如果阿卡纳提的母亲不排斥她,她可能不会这样做,但,现实的状况显示她们是对立的,阿卡纳提若真的爱她,就必须在爱情和亲情中择一。
阿卡纳提犹豫且忧郁起来了,二十三岁的他自小就在母亲的保护羽翼下成长,在严苛的管教下,纵然他有爱情的憧憬,有叛逆的隐性,但从不敢正式反抗,现在,拒绝和母亲共进习已为常的晚餐,等于明目张胆和母亲作对,这样可能会造成剑拔弩张的局面,他想让母亲接纳黎芷若就成空想了。
「Honey,难为我了。今晚让我先回去和母亲说一声。

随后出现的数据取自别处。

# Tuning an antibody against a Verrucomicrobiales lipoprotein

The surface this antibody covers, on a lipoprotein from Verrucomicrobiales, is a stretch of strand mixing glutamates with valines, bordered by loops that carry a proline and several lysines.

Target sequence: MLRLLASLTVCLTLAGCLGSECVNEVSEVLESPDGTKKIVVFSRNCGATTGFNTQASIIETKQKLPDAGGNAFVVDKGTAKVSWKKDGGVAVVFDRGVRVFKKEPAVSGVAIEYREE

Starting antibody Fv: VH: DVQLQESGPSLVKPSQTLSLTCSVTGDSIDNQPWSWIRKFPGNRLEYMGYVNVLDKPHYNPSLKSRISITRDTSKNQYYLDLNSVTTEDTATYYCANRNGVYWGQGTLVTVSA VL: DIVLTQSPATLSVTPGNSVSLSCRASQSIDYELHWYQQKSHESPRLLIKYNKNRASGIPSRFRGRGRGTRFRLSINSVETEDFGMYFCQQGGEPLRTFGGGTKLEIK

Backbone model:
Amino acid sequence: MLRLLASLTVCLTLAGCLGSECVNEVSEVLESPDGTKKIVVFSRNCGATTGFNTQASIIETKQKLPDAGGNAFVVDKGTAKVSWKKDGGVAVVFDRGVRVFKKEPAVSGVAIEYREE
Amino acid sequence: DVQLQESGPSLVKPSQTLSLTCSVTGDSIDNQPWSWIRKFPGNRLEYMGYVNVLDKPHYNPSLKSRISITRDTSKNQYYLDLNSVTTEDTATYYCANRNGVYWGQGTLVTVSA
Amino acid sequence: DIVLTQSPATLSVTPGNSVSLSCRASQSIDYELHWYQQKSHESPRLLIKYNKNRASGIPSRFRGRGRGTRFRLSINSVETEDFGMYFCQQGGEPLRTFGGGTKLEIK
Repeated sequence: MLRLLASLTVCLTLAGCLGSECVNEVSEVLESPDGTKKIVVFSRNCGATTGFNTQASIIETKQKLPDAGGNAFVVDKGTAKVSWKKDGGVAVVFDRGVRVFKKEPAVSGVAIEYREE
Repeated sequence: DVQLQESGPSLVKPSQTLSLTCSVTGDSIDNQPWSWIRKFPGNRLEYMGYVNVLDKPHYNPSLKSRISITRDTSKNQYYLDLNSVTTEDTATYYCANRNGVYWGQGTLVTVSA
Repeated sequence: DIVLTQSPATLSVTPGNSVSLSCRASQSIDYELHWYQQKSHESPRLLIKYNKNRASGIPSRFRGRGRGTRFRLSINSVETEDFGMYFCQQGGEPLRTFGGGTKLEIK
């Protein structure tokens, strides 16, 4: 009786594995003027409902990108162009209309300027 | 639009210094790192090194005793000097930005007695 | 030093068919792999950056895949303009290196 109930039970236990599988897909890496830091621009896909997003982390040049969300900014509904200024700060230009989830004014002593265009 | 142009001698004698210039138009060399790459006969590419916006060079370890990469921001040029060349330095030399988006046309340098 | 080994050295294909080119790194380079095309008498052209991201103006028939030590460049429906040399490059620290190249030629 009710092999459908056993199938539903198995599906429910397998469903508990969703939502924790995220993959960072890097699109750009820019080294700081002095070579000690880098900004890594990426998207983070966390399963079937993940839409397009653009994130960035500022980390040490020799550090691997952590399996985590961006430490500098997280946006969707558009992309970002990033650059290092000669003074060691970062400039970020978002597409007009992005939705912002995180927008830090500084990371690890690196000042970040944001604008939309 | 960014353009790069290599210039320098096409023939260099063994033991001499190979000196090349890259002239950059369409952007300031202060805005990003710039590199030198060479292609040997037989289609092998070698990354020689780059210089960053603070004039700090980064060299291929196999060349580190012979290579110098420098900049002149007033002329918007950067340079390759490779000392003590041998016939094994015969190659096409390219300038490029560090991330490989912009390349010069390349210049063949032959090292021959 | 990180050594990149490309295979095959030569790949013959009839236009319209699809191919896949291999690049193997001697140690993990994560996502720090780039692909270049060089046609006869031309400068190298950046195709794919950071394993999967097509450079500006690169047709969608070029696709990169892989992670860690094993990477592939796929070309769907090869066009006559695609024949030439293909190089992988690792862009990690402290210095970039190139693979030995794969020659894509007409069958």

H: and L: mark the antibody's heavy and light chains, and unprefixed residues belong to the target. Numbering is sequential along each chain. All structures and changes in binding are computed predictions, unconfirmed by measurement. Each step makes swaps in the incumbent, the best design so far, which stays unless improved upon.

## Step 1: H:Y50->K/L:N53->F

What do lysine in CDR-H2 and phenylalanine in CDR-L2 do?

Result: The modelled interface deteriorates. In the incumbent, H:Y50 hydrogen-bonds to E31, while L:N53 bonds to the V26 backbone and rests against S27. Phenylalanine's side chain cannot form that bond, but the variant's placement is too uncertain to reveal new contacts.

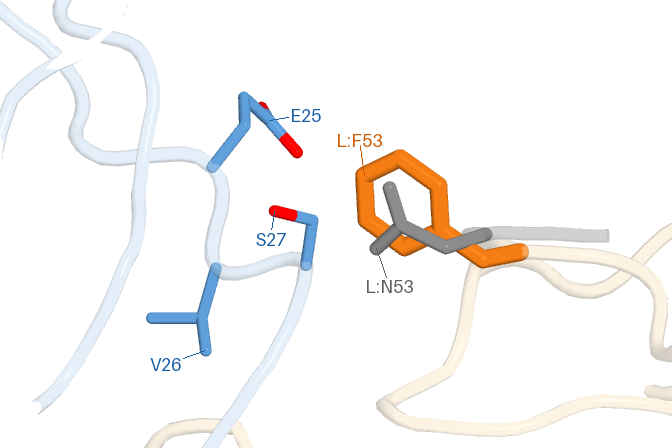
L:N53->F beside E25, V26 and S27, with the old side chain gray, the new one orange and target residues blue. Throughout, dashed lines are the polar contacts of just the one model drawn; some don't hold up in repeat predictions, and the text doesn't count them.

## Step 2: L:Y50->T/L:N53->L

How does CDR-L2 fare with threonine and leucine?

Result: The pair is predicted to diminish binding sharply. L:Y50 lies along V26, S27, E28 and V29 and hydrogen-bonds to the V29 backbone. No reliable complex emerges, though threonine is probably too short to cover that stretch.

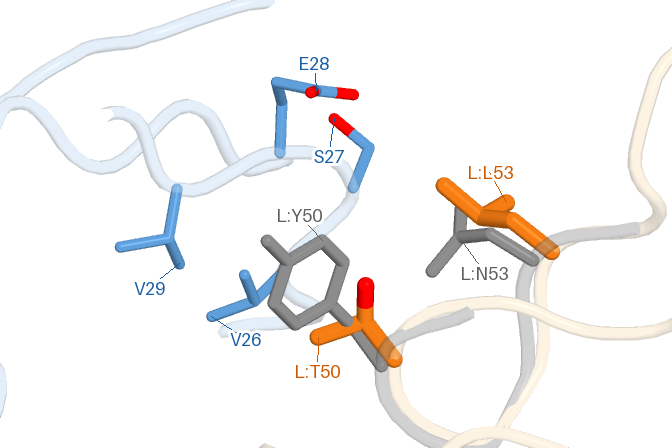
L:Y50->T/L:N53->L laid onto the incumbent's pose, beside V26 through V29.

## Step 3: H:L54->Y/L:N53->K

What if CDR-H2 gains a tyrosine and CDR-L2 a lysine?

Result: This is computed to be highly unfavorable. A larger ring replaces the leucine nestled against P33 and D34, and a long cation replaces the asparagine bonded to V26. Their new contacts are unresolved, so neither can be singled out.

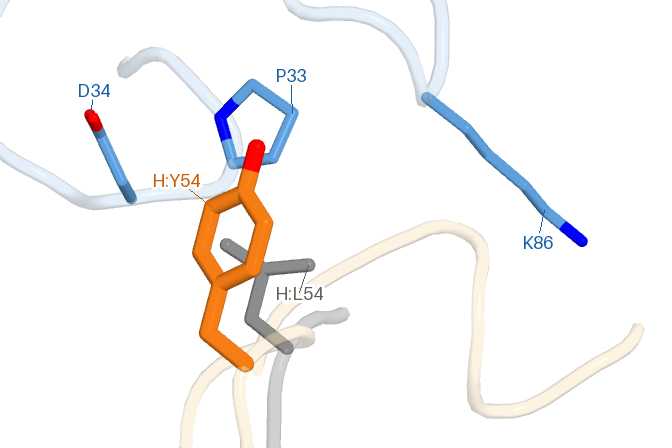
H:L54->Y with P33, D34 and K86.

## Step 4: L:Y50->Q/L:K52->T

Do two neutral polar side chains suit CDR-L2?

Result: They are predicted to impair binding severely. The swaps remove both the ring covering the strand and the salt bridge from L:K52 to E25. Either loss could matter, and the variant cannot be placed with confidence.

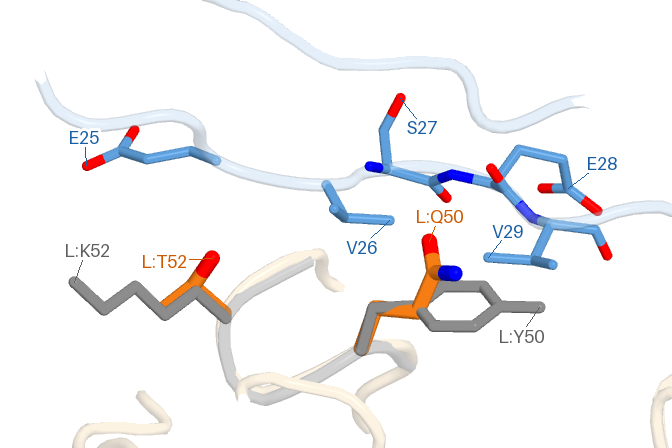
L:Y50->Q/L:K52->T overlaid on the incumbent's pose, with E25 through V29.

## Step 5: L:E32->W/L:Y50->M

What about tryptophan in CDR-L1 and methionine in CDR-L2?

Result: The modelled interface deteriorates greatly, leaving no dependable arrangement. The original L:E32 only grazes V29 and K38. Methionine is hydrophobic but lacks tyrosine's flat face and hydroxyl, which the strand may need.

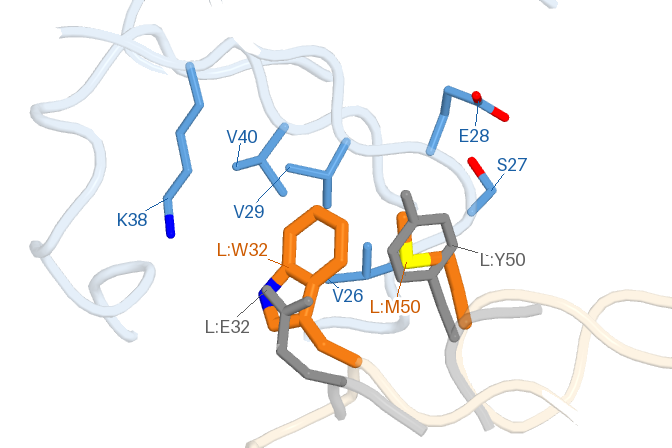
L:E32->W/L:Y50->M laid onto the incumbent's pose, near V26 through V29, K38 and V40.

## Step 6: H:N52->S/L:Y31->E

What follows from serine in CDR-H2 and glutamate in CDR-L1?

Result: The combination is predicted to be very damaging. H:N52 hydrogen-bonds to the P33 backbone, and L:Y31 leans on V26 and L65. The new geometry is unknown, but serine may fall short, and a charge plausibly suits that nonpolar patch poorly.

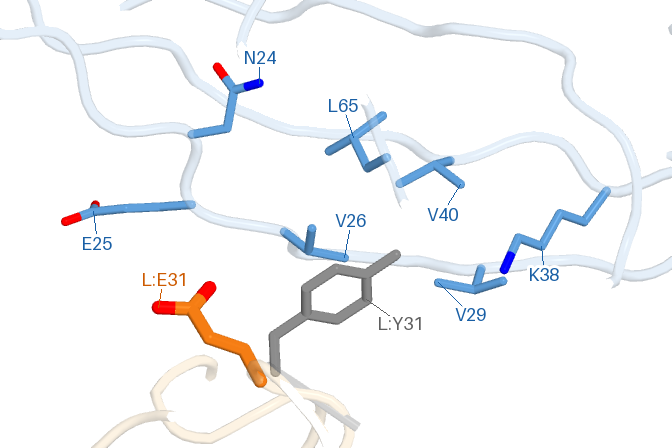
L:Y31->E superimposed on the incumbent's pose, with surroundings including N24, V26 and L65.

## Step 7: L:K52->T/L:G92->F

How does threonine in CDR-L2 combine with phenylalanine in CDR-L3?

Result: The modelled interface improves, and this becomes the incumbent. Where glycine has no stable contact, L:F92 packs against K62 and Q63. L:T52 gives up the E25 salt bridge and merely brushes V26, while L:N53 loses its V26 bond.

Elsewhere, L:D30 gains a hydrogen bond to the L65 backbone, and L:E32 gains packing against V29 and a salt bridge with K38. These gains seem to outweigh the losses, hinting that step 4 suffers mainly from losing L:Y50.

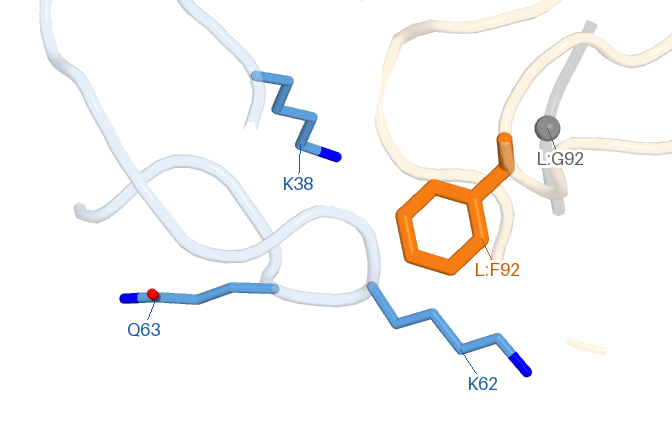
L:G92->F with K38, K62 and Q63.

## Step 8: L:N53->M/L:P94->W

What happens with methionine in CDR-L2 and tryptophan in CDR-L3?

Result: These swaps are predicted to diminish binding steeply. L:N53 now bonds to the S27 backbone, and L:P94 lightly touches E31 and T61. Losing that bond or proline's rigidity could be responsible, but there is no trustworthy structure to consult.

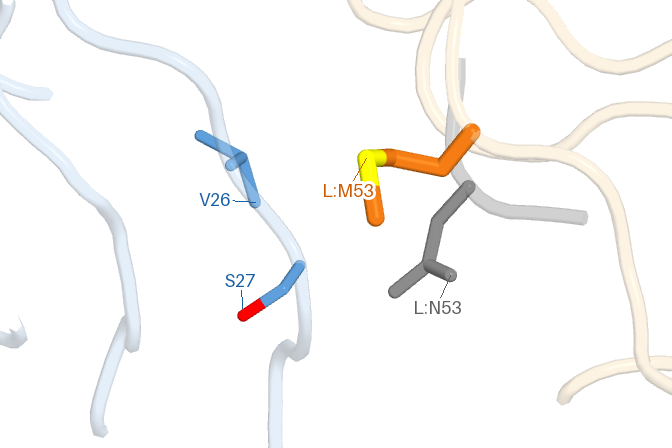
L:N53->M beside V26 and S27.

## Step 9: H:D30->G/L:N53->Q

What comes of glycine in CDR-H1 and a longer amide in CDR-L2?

」他骑虎难下。
「不行。」
她坚持,并指着他的黑眼罩:「爱我的第三个条件是拿掉你的大眼罩,它让我觉得不实,你那么英俊,为什么要遮住你的眼?」
这话戳到牠的痛处,他闪避不答,有难以抉择的表情,黎芷若瞪视他,他愈显尴尬,两人就此僵住了。
黎芷若搞不懂,西班牙男人是热情的,可是为什么他那么郁闷矛盾?她打定主意,绝不让步。
几经挣扎考虑,他点头了:「好,我带妳下山。」
黎芷若见他已退让,便不再继续逼第三个条件,决定见机行事。
* * *
阿卡纳提带着黎芷若偷偷溜回家门外,发动那辆白色老轿车,黎芷若觉得紧张刺激,阿卡纳提可冒冷汗哩!
就在阿卡纳提将车驶离之际,他的母亲大概听到引擎声跑出来看,他踌躇了一下,被黎芷若催促,只好扬长而去,让他的母亲气得愣在门外。
阿卡纳提的车子来到山丘下的萨库罗蒙地区,这里有数不清的洞穴,尚未下车就已耳闻如淒如诉的吉他声和节奏强烈的响板声。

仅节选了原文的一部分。